## WORK ORDER
When a line of the records contains "could", copy it.

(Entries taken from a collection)
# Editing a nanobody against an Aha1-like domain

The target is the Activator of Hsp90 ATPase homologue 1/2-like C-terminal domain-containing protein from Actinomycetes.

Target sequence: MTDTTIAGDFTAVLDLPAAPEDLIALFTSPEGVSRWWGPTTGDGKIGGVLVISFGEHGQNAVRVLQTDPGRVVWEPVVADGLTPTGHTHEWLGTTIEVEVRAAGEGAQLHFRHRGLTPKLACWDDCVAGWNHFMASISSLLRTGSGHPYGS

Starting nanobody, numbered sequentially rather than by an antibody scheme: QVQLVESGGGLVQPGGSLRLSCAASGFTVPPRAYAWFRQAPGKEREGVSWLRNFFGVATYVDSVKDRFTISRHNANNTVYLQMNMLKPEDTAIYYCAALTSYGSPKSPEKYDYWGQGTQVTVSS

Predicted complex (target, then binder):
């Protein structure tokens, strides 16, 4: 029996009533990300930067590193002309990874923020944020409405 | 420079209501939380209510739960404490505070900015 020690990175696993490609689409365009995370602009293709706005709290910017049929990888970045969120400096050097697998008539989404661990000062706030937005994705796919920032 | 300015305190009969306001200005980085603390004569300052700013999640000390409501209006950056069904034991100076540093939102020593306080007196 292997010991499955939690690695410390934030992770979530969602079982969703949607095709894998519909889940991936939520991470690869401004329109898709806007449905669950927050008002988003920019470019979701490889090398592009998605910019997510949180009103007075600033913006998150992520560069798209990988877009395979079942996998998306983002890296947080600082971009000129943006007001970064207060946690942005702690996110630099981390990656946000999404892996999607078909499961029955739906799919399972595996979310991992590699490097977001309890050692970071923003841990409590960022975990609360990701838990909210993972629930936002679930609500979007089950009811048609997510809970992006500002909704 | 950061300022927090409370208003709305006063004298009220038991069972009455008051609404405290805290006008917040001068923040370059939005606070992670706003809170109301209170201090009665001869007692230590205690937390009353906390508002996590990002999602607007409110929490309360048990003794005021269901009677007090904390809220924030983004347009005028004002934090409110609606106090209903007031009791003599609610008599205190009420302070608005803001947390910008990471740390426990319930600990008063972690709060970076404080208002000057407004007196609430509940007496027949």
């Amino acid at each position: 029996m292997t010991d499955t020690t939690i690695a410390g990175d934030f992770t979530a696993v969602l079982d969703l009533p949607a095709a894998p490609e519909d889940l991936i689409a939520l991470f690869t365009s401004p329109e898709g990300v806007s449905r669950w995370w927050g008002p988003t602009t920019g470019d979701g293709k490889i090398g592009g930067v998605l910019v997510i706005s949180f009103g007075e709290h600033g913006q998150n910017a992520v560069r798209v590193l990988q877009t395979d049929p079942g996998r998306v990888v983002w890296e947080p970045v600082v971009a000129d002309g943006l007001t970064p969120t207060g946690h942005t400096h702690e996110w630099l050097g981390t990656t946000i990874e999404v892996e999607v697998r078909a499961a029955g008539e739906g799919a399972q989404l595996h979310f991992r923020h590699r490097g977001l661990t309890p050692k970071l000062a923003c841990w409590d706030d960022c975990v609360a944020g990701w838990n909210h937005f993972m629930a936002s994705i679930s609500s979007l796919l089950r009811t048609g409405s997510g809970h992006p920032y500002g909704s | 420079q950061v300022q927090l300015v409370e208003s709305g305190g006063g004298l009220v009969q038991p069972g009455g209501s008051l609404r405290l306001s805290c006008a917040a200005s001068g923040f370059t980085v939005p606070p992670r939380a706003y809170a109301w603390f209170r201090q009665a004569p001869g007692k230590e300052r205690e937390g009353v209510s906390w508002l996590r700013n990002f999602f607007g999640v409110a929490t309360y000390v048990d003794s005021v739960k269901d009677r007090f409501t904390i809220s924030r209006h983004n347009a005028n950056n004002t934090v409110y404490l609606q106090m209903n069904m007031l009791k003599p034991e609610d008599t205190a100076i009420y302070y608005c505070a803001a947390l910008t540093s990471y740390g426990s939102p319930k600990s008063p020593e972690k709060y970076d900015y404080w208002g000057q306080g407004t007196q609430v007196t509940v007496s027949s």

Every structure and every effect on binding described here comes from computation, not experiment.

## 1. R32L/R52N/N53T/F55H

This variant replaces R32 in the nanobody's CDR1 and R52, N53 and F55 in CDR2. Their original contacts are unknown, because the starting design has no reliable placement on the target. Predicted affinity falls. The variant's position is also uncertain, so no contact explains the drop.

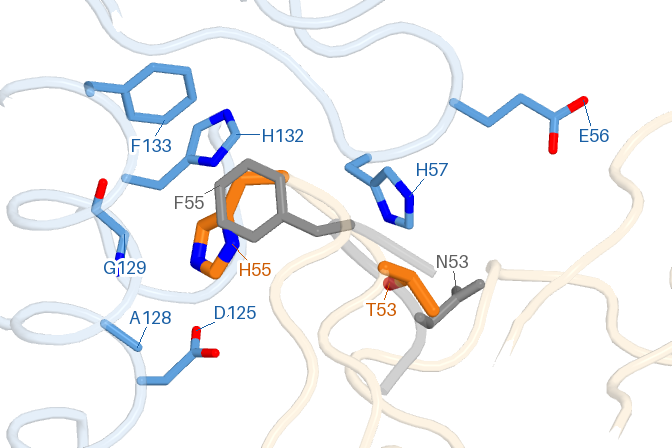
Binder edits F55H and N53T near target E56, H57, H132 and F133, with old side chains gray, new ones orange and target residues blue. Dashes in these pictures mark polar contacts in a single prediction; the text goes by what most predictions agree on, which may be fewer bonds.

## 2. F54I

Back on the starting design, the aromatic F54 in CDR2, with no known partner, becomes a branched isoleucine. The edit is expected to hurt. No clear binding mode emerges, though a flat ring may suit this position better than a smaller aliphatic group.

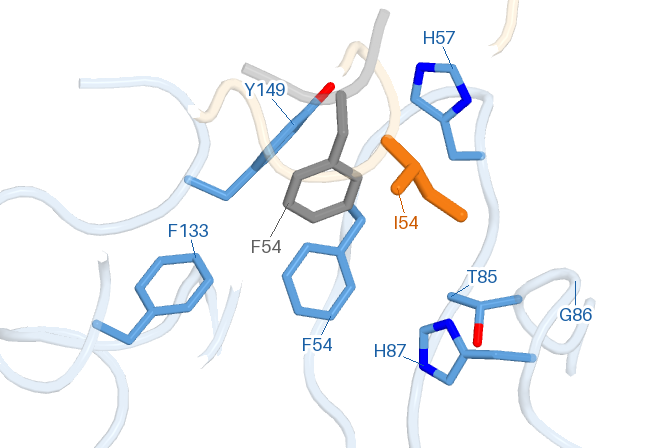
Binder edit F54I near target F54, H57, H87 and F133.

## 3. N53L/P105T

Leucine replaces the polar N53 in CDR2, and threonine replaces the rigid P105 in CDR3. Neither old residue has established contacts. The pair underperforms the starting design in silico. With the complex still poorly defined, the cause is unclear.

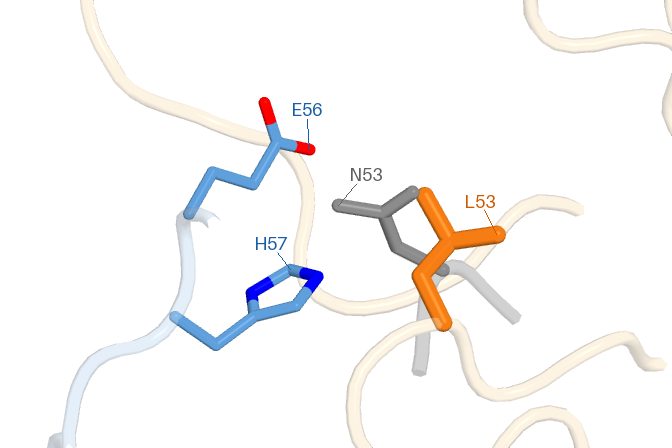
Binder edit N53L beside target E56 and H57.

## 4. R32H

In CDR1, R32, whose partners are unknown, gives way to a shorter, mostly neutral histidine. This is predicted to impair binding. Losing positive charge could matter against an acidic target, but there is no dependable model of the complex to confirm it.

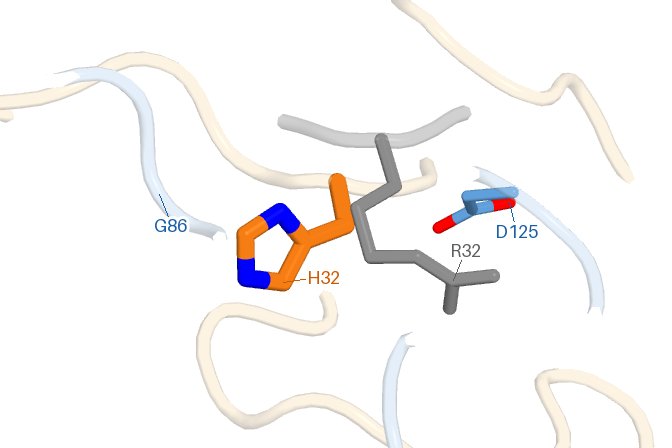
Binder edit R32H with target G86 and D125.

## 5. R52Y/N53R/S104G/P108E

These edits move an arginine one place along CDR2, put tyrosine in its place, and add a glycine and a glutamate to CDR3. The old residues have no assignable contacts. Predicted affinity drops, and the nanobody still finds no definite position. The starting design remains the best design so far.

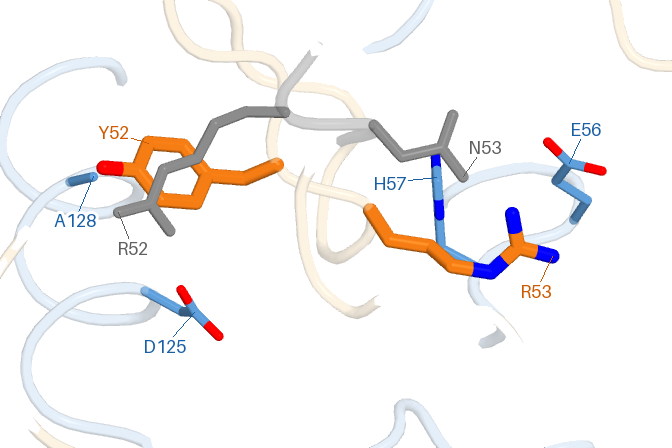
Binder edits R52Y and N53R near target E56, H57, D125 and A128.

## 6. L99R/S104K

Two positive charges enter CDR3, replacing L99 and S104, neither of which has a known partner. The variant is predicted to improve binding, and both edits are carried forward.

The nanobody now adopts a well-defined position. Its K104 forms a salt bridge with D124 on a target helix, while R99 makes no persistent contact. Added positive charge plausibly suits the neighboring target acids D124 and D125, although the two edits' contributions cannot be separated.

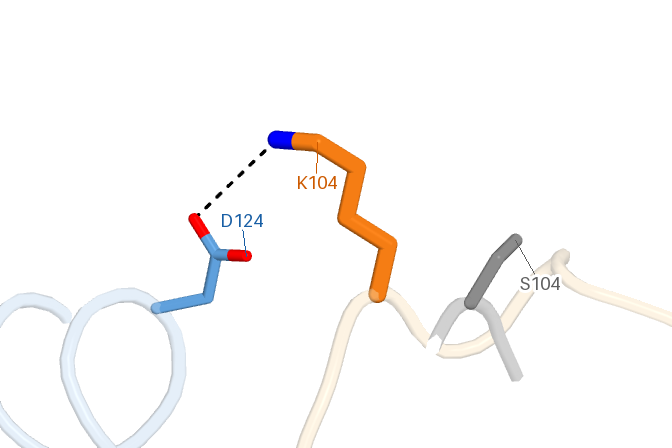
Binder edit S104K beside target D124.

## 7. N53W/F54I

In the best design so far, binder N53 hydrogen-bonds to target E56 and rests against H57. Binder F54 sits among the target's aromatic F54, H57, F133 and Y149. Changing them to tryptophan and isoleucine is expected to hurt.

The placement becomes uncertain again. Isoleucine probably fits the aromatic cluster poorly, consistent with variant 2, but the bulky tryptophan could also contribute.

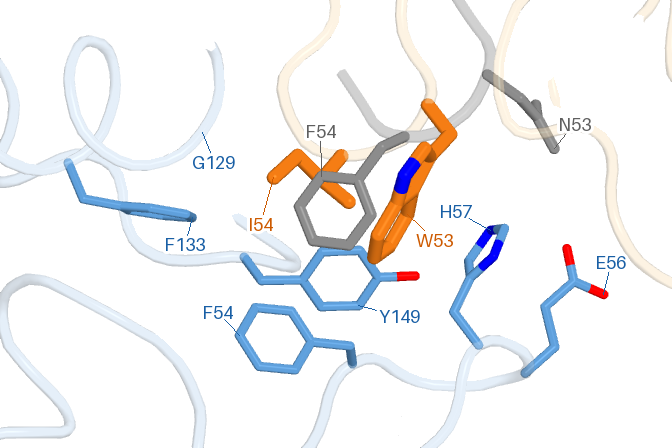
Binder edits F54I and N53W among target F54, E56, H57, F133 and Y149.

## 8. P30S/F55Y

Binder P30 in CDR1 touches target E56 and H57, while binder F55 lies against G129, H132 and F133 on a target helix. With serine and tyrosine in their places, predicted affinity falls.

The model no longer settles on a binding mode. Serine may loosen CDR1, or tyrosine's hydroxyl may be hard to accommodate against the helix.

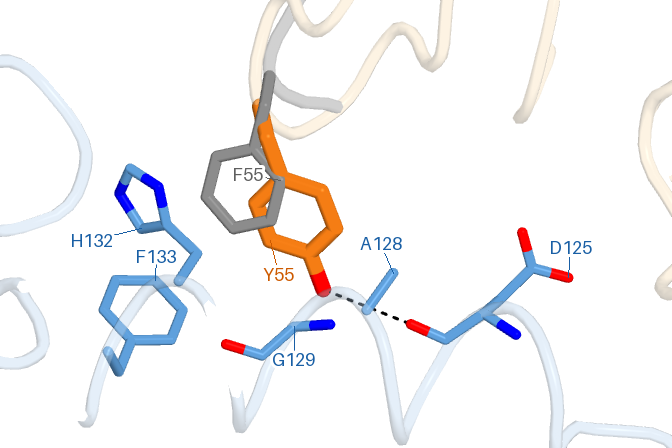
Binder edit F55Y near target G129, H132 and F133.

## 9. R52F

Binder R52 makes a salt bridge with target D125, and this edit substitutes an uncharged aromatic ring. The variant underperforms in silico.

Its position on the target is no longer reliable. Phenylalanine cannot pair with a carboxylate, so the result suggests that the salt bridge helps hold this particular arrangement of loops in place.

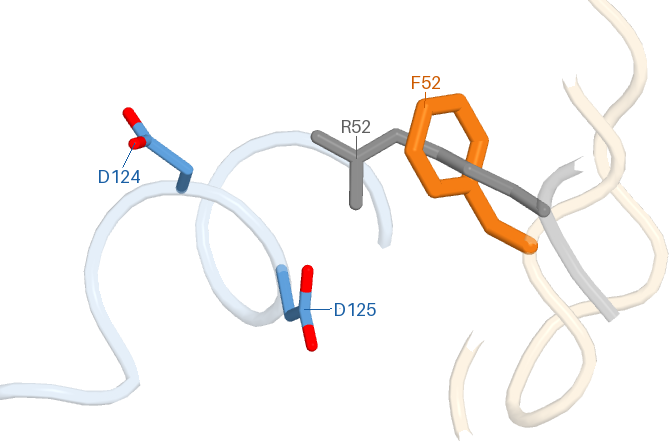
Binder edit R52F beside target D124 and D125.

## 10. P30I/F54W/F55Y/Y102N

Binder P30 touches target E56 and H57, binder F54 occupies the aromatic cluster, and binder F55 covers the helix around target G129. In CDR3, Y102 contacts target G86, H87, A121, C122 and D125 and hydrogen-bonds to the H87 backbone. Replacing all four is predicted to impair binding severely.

## COMPLETED EXERCISE
In CDR1, R32, whose partners are unknown, gives way to a shorter, mostly neutral histidine. This is predicted to impair binding. Losing positive charge could matter against an acidic target, but there is no dependable model of the complex to confirm it.
The placement becomes uncertain again. Isoleucine probably fits the aromatic cluster poorly, consistent with variant 2, but the bulky tryptophan could also contribute.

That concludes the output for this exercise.